> [STUDY MATERIAL]:

****************

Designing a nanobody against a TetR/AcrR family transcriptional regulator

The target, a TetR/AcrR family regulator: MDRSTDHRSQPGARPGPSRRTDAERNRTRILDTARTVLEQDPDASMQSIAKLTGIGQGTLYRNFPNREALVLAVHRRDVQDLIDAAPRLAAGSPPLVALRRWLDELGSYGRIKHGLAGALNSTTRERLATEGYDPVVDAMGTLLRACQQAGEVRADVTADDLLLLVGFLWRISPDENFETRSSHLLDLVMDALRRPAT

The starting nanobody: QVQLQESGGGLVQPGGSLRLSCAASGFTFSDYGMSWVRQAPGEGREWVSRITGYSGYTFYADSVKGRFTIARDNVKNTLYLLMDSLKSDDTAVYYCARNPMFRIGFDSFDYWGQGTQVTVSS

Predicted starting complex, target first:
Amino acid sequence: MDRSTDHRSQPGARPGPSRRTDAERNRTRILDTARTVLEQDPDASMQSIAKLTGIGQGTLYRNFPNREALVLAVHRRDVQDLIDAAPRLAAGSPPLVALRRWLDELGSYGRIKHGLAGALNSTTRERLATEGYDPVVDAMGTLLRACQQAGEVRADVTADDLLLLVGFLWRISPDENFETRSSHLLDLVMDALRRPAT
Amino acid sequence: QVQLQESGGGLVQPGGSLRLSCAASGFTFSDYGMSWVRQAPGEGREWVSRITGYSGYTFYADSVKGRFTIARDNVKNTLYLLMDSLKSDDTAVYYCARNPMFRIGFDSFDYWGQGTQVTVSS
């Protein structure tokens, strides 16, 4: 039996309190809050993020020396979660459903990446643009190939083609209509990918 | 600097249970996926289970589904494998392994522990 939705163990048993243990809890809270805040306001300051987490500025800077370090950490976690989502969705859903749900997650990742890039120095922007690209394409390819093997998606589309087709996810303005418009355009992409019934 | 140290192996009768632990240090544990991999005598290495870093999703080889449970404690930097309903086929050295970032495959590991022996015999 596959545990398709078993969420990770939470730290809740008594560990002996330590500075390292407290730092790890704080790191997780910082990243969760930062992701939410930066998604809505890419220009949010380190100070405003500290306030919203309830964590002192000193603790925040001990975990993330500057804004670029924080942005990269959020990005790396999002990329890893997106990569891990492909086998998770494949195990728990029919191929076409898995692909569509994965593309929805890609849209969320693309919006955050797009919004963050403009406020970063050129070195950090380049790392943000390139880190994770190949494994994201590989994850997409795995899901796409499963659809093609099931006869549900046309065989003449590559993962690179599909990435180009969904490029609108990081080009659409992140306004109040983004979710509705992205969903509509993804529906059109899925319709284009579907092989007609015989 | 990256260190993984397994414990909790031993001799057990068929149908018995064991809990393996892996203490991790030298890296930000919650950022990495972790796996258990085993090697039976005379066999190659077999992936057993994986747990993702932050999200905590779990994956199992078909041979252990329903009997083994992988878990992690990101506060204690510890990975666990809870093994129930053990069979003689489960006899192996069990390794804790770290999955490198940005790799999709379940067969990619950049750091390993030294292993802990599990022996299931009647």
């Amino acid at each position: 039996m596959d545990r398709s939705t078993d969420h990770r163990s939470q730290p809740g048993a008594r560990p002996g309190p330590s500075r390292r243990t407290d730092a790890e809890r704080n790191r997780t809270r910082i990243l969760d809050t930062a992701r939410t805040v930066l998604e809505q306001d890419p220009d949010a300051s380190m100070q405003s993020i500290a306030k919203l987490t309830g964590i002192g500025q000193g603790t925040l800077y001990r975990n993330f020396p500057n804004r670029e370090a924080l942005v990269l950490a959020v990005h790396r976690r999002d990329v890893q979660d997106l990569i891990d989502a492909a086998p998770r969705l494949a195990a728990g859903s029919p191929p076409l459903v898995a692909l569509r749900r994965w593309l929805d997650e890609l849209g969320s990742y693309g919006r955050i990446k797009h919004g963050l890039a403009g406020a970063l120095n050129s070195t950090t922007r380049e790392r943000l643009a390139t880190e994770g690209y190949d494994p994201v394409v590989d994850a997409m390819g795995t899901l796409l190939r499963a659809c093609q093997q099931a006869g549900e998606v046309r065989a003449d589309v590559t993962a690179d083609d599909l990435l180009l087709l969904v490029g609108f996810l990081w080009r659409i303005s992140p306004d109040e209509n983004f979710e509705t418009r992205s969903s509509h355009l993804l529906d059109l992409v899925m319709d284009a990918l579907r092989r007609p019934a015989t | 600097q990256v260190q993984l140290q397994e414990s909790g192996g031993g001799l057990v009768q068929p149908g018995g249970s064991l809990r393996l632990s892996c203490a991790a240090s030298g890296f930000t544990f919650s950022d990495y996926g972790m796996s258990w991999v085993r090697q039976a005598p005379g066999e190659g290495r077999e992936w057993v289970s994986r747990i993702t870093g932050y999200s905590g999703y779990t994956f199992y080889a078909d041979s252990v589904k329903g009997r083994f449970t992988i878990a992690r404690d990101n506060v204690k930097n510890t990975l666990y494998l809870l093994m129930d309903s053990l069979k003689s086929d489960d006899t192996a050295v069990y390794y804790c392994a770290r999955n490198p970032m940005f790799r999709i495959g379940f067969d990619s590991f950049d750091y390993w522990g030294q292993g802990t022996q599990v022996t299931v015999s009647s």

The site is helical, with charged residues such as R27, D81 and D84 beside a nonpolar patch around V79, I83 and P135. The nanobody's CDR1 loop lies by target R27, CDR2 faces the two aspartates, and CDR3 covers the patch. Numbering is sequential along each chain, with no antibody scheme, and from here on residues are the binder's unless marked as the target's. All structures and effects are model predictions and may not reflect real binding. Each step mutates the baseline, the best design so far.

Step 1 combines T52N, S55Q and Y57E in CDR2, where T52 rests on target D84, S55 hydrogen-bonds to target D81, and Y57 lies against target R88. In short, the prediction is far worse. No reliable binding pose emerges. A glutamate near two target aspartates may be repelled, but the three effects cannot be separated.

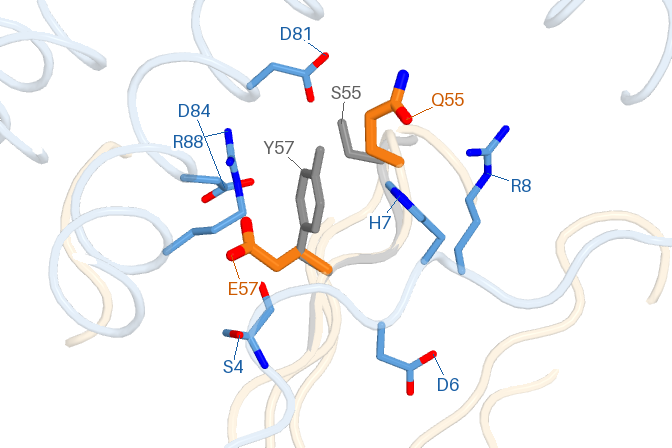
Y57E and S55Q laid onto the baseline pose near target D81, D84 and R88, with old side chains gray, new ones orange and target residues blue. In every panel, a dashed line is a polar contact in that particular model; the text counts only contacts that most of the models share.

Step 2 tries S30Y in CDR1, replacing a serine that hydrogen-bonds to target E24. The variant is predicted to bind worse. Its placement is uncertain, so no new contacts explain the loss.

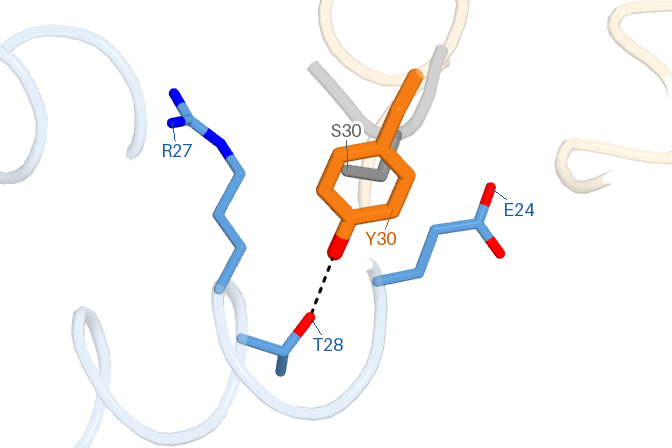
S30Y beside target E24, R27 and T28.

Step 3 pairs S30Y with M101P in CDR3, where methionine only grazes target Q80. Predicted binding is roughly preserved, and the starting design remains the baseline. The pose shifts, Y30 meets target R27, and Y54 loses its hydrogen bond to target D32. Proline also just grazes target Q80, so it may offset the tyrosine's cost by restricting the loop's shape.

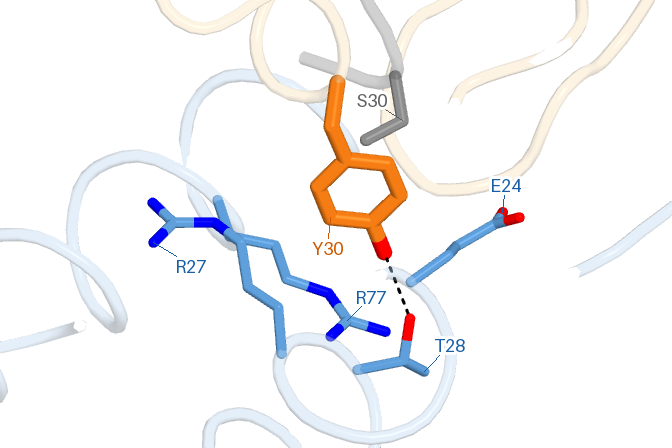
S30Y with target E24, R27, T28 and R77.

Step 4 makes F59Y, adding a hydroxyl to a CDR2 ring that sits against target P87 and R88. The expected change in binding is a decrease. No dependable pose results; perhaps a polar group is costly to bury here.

****************

> [WORK TO BE COMPLETED]:
Whichever lines of the data include the word "family", pull them out.

> [OUTPUT OF THE EXERCISE]:
Designing a nanobody against a TetR/AcrR family transcriptional regulator
The target, a TetR/AcrR family regulator: MDRSTDHRSQPGARPGPSRRTDAERNRTRILDTARTVLEQDPDASMQSIAKLTGIGQGTLYRNFPNREALVLAVHRRDVQDLIDAAPRLAAGSPPLVALRRWLDELGSYGRIKHGLAGALNSTTRERLATEGYDPVVDAMGTLLRACQQAGEVRADVTADDLLLLVGFLWRISPDENFETRSSHLLDLVMDALRRPAT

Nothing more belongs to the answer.